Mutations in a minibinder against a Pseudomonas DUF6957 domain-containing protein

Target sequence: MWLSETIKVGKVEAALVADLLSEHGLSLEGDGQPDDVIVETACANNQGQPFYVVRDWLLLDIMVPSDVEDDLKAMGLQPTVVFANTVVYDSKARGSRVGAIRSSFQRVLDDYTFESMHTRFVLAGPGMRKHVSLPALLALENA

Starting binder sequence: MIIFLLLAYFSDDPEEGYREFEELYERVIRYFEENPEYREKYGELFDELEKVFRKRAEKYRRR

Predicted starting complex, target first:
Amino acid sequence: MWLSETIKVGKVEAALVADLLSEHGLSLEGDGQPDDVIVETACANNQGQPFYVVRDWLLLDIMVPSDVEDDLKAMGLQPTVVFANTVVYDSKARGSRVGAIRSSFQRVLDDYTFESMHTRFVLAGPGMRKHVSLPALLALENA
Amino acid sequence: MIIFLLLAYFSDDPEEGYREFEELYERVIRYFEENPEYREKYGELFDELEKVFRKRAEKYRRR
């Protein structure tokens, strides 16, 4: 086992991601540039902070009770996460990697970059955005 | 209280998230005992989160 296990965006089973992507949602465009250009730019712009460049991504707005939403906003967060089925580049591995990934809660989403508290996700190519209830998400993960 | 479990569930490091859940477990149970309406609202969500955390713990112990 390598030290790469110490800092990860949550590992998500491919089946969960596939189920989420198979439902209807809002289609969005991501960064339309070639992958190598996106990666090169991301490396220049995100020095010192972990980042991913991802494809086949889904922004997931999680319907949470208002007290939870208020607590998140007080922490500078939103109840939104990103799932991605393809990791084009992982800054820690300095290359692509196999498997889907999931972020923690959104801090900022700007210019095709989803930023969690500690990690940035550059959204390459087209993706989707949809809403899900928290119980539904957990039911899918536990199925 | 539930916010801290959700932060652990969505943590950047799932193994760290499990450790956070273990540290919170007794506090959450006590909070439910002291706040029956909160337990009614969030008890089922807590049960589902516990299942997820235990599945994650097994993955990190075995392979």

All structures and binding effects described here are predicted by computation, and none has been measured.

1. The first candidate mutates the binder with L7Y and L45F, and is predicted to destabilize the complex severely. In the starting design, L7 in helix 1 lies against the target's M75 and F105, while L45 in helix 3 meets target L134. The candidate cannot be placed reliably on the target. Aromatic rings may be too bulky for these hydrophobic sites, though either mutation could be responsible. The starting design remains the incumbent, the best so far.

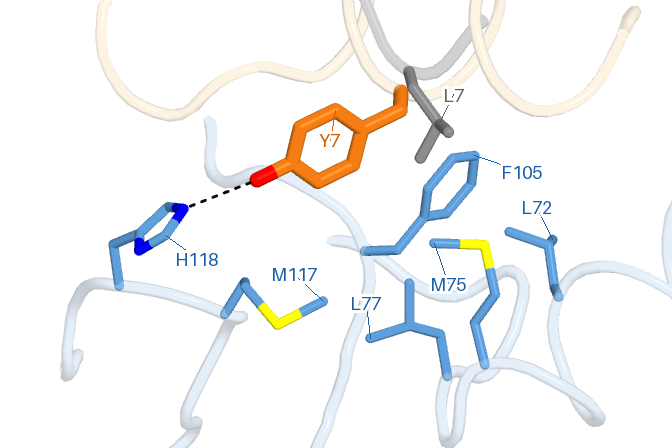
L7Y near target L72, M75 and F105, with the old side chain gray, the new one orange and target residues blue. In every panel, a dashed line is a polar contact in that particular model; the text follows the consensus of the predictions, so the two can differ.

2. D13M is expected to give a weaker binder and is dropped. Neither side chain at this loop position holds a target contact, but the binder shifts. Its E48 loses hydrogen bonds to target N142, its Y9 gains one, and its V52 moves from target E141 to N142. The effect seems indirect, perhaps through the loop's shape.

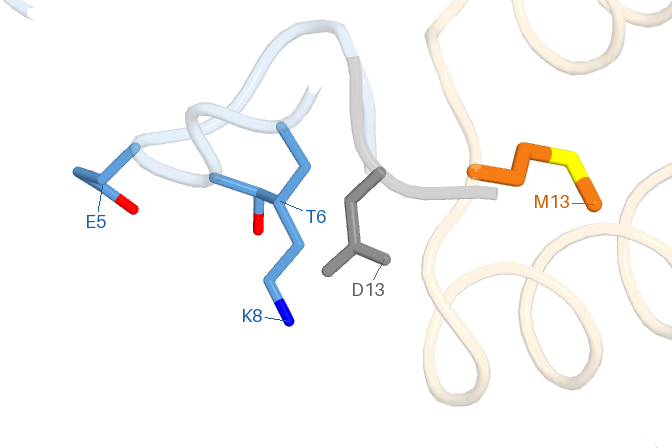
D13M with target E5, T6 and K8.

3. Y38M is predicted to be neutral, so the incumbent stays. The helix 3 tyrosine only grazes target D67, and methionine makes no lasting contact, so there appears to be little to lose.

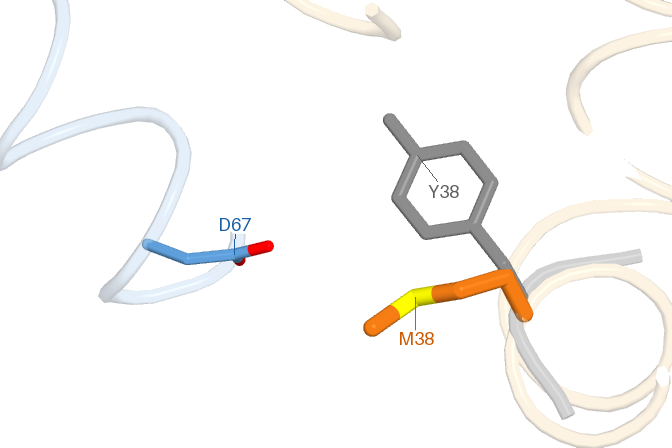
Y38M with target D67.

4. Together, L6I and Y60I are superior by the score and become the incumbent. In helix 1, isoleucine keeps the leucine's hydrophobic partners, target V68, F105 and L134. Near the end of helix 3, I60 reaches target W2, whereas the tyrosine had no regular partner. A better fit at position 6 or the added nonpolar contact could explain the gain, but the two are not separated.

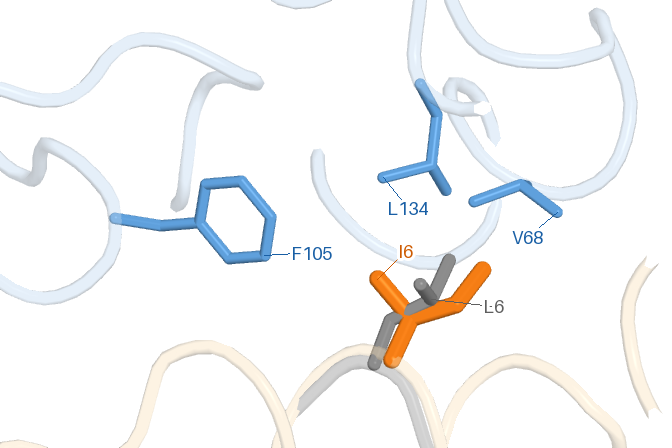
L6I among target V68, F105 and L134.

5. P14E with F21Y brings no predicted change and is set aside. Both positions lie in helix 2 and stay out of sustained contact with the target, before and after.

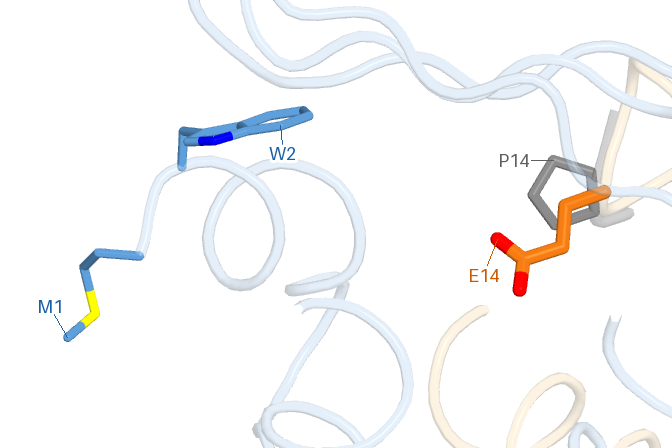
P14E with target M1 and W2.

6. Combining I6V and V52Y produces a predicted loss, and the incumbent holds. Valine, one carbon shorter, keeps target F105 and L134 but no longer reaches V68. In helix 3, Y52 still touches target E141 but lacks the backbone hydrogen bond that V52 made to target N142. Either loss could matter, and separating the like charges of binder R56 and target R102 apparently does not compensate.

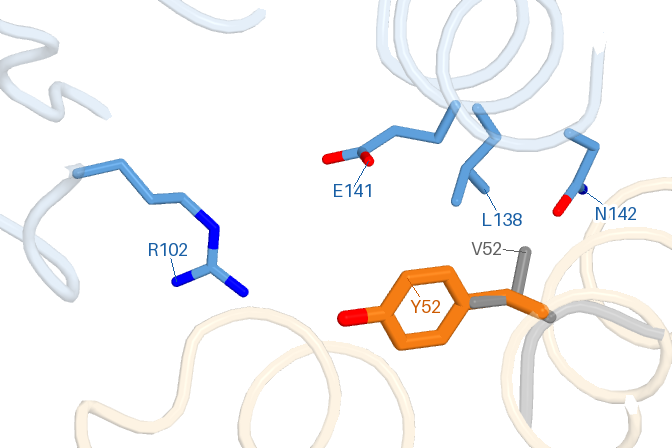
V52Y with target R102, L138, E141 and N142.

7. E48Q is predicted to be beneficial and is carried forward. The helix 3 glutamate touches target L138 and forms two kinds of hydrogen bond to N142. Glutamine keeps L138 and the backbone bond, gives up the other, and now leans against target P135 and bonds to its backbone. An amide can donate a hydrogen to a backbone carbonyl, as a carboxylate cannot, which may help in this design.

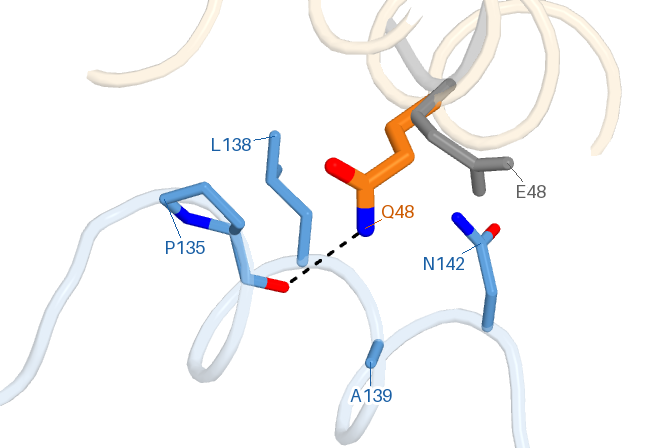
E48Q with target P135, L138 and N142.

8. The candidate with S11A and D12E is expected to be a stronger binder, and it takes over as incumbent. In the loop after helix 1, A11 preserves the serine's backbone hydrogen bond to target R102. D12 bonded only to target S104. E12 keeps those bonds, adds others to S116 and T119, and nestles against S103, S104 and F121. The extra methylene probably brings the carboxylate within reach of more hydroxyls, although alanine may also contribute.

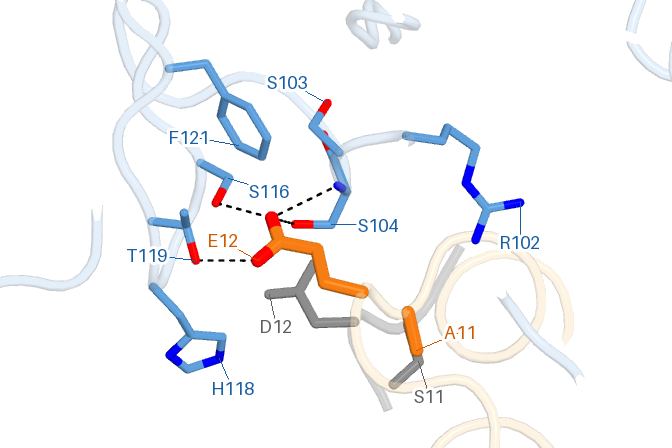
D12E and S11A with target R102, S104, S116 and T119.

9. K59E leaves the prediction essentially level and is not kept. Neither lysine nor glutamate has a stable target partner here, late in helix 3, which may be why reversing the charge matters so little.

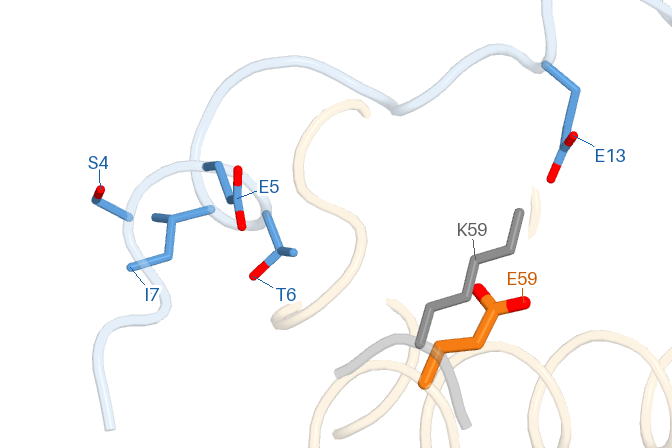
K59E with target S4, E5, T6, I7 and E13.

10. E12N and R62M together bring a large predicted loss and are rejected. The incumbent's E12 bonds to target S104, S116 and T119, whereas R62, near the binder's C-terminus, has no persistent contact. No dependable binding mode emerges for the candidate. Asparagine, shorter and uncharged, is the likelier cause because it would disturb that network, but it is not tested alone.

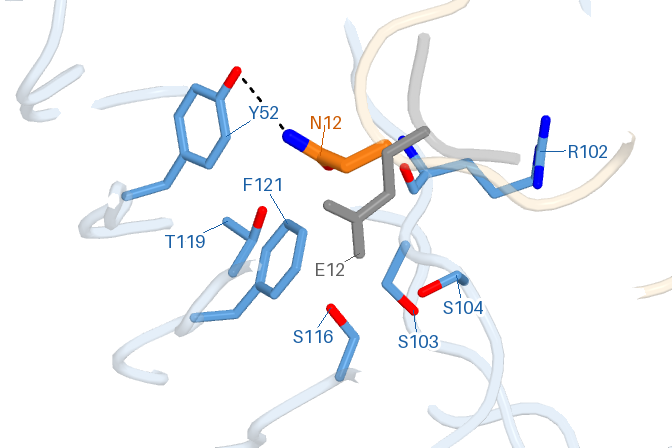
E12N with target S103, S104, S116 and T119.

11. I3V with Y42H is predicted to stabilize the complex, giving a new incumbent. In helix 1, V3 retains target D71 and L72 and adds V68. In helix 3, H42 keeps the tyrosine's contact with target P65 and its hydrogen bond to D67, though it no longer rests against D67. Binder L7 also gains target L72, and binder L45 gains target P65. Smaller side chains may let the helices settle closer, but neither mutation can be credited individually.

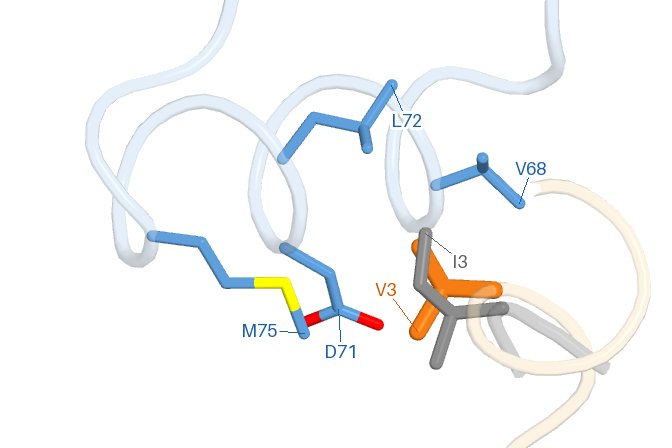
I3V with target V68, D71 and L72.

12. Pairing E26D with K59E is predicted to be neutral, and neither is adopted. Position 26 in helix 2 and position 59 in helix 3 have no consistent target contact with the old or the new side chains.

________________________________________

Assignment |
List every line above that contains the word "acid".

Answer to the problem |
Amino acid sequence: MWLSETIKVGKVEAALVADLLSEHGLSLEGDGQPDDVIVETACANNQGQPFYVVRDWLLLDIMVPSDVEDDLKAMGLQPTVVFANTVVYDSKARGSRVGAIRSSFQRVLDDYTFESMHTRFVLAGPGMRKHVSLPALLALENA
Amino acid sequence: MIIFLLLAYFSDDPEEGYREFEELYERVIRYFEENPEYREKYGELFDELEKVFRKRAEKYRRR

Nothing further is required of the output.